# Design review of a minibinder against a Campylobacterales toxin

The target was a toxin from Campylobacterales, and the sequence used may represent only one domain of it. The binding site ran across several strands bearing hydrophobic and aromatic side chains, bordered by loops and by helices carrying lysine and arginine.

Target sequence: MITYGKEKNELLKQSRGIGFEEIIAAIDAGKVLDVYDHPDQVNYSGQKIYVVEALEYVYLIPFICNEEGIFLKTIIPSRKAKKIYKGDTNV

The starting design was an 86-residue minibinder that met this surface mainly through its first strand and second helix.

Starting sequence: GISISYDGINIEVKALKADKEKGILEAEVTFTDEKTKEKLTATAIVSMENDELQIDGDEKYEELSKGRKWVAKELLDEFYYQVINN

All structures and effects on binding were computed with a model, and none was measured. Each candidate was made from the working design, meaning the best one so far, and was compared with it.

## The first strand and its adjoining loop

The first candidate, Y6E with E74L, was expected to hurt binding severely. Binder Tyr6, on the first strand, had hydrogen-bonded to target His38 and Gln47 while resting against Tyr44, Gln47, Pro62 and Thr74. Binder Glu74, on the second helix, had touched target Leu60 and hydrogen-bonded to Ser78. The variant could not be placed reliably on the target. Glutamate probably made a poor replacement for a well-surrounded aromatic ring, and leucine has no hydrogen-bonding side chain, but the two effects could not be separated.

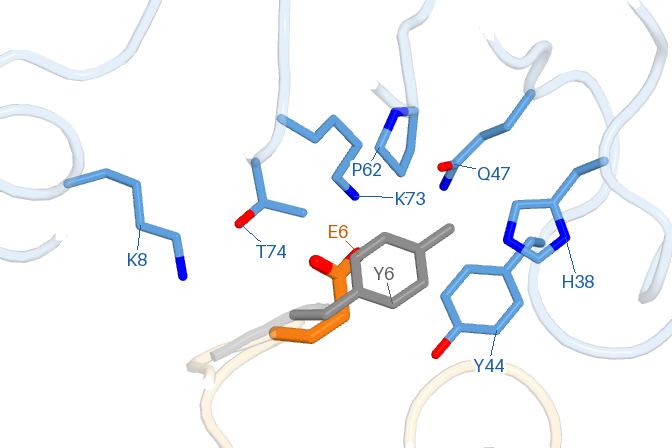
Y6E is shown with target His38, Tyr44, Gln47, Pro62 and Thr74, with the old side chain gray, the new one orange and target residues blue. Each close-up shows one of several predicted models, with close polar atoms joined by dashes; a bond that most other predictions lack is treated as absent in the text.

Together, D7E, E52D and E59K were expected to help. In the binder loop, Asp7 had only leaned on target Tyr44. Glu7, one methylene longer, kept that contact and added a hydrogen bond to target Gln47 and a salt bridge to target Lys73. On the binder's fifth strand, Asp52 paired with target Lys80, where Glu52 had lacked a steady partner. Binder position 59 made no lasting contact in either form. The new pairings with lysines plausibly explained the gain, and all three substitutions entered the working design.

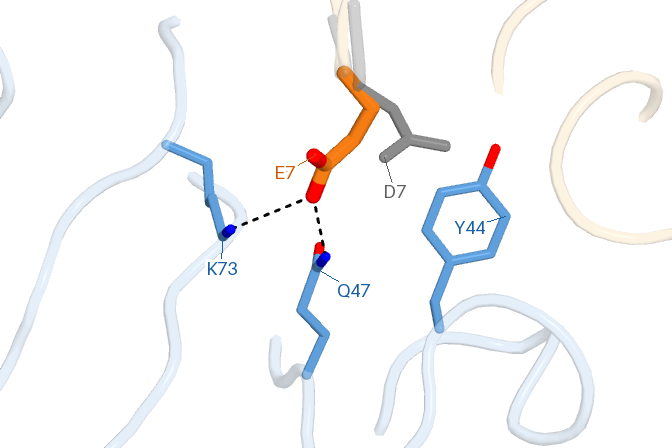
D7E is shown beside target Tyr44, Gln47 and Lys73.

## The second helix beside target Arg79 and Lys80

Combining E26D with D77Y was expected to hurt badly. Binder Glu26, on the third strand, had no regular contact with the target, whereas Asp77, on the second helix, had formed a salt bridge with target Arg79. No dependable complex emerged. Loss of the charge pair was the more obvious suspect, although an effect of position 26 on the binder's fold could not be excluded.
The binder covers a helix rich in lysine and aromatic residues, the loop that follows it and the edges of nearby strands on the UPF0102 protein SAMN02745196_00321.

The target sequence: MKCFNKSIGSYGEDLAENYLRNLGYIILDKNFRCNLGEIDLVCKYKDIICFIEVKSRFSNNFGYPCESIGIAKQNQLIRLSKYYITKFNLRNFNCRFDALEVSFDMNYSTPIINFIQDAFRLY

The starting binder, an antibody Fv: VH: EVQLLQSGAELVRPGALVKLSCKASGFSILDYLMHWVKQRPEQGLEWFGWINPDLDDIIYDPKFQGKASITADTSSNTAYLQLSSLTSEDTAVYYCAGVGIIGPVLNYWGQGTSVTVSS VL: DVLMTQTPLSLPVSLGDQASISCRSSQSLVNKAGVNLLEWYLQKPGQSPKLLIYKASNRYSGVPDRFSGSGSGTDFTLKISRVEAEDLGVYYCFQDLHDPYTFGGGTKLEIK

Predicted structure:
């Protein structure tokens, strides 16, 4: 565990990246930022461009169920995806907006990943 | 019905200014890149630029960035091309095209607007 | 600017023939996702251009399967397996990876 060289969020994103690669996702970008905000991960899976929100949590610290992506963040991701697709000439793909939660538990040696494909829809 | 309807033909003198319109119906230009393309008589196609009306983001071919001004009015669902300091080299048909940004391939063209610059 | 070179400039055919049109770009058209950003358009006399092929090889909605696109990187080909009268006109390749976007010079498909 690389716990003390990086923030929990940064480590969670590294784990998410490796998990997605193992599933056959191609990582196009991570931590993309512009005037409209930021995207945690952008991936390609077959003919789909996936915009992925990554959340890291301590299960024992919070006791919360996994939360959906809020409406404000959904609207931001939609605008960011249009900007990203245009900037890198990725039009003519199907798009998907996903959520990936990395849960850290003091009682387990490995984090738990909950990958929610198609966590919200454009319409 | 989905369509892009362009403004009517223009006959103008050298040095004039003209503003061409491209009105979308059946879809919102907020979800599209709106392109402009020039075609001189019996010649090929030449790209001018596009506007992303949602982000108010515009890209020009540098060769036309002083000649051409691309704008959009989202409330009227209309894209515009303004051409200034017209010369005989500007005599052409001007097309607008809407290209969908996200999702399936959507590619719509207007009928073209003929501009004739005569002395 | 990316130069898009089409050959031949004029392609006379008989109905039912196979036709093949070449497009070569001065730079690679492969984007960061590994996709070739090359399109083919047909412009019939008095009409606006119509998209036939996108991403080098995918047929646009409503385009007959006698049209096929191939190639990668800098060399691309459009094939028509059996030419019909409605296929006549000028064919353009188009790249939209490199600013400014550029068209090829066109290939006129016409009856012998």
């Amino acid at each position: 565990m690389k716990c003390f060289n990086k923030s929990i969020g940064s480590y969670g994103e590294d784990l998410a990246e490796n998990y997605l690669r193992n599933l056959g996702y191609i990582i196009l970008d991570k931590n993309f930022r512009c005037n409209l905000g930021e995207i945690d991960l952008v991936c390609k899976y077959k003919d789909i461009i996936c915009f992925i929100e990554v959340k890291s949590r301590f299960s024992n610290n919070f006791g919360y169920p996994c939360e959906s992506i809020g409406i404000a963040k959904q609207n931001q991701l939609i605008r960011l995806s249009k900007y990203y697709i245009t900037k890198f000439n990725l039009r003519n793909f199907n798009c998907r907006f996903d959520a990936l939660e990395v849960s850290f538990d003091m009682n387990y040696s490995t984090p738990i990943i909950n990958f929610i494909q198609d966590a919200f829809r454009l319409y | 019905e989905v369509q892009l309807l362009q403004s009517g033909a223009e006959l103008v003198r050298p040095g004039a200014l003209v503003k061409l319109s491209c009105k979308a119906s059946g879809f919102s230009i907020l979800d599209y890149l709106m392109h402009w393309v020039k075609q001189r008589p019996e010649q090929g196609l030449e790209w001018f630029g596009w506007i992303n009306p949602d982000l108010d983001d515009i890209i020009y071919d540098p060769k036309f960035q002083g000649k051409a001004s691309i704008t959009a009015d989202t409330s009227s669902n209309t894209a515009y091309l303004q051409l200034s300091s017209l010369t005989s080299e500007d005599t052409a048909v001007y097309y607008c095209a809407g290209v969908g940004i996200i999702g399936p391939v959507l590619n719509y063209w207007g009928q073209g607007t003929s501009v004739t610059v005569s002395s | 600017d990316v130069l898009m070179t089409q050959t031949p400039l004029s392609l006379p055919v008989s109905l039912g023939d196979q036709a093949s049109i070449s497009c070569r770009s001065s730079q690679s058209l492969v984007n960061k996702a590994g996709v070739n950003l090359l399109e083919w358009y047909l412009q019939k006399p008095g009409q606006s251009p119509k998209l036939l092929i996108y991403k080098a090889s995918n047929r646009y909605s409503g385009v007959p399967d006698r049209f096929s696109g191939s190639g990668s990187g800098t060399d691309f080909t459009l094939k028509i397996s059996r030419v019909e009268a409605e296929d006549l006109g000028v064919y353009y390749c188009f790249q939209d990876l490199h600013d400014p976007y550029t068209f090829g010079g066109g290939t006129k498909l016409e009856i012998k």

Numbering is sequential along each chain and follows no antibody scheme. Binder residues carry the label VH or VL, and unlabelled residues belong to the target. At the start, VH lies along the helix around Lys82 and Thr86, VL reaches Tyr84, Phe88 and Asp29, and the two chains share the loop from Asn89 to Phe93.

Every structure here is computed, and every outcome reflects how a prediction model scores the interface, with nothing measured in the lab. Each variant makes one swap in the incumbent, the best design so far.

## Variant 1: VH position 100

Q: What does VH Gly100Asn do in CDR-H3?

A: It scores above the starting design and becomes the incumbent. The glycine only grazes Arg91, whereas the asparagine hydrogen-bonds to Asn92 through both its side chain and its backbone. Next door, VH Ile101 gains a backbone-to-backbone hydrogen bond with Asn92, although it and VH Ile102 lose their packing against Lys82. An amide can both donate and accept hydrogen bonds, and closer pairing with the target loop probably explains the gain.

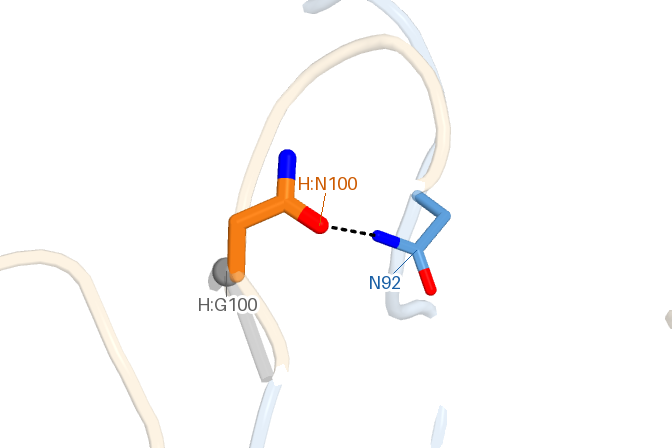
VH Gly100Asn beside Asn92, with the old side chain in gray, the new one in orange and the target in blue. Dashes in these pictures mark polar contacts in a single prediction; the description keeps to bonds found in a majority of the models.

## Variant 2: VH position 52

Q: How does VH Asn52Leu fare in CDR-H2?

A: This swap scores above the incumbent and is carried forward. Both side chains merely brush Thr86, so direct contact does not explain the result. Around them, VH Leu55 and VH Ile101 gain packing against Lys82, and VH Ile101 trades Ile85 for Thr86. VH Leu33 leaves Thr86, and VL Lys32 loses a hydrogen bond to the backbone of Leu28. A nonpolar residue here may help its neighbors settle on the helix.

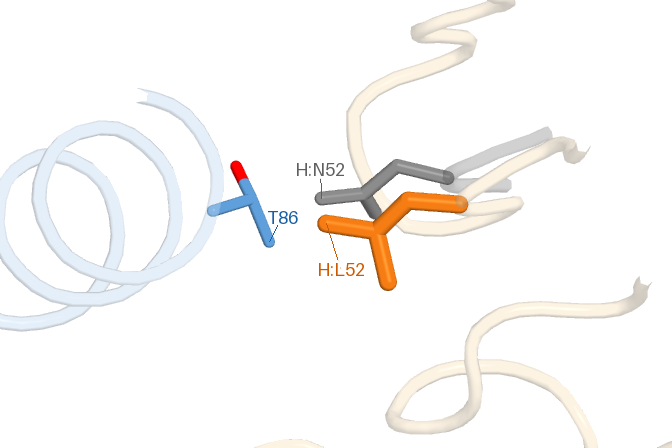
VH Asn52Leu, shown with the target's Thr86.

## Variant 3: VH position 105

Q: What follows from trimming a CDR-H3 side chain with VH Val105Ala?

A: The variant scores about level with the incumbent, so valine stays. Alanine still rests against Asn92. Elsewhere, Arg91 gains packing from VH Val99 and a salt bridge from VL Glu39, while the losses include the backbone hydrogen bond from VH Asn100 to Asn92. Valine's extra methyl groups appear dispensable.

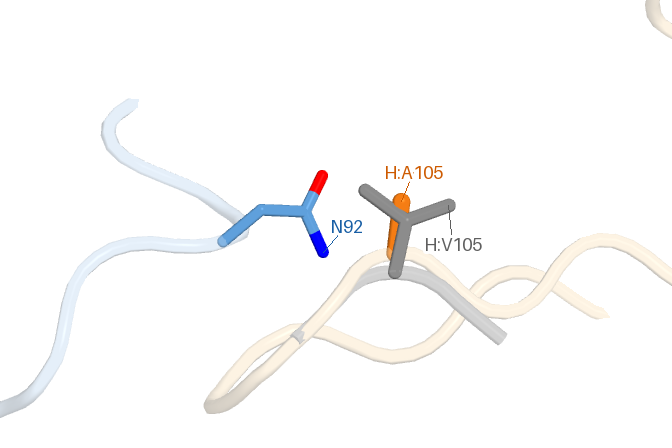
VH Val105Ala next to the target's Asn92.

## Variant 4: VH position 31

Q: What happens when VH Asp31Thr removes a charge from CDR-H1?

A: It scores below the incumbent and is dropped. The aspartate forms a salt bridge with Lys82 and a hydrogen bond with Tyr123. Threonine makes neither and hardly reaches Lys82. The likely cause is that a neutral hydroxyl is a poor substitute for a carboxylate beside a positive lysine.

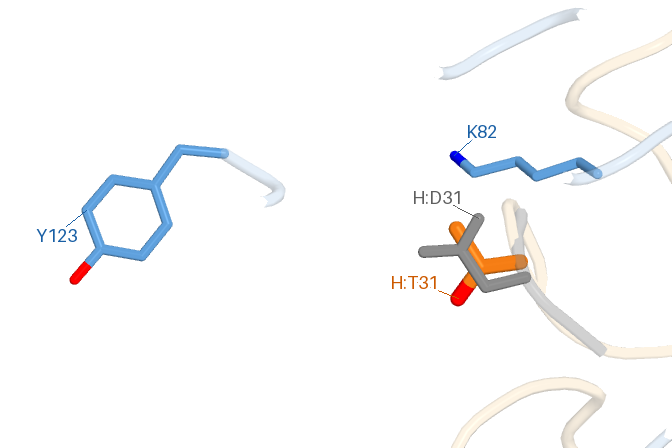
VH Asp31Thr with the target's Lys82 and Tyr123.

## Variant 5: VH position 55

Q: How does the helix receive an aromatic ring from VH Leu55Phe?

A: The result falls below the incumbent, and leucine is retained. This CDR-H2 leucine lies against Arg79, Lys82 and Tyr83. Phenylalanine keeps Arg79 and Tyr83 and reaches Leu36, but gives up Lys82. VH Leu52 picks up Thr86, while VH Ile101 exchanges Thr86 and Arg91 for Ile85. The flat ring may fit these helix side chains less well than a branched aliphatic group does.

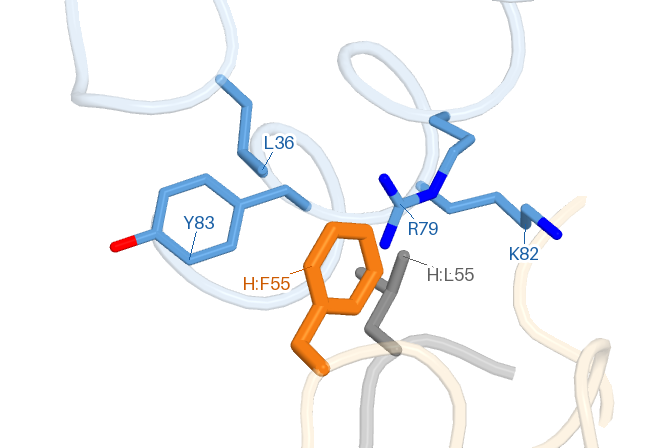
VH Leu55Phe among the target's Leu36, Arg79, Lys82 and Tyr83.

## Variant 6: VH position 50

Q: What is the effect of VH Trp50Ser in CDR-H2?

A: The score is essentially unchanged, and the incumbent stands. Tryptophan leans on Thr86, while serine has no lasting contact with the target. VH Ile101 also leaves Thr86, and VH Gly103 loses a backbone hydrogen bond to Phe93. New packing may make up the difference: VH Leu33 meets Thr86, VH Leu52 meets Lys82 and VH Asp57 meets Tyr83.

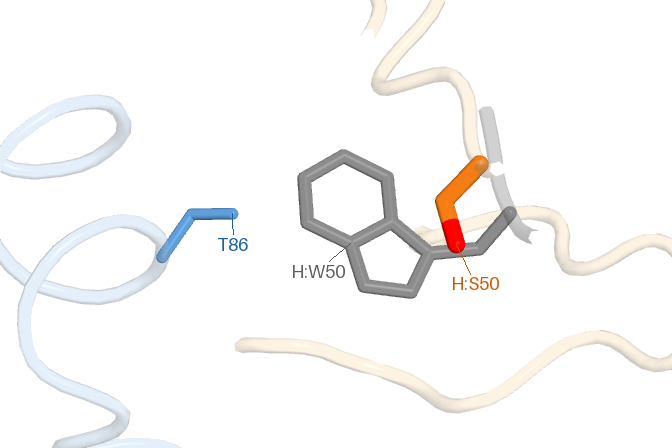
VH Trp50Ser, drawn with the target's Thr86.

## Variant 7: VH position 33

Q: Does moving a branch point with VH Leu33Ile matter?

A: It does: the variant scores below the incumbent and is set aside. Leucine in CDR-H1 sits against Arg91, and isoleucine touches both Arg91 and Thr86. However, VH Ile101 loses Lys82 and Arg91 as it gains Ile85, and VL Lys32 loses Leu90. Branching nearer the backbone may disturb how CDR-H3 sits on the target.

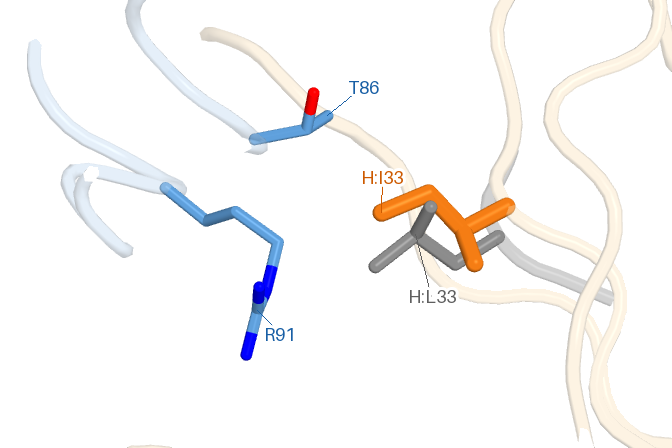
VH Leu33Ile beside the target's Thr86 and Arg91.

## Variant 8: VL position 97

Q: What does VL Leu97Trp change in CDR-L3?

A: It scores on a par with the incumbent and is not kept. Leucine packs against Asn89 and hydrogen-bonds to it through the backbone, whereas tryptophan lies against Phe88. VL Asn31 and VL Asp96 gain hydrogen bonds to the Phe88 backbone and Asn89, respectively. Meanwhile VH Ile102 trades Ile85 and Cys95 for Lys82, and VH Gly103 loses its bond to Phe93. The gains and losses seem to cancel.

# # #

WORK ITEM
Your task is to transcribe, with no changes, only the lines of the listing above that lie between the line holding "## Variant 1: VH position 100" and the line holding "Q: What does VH Gly100Asn do in CDR-H3?", inclusive.

ANSWER FOR THIS EXERCISE
## Variant 1: VH position 100

Q: What does VH Gly100Asn do in CDR-H3?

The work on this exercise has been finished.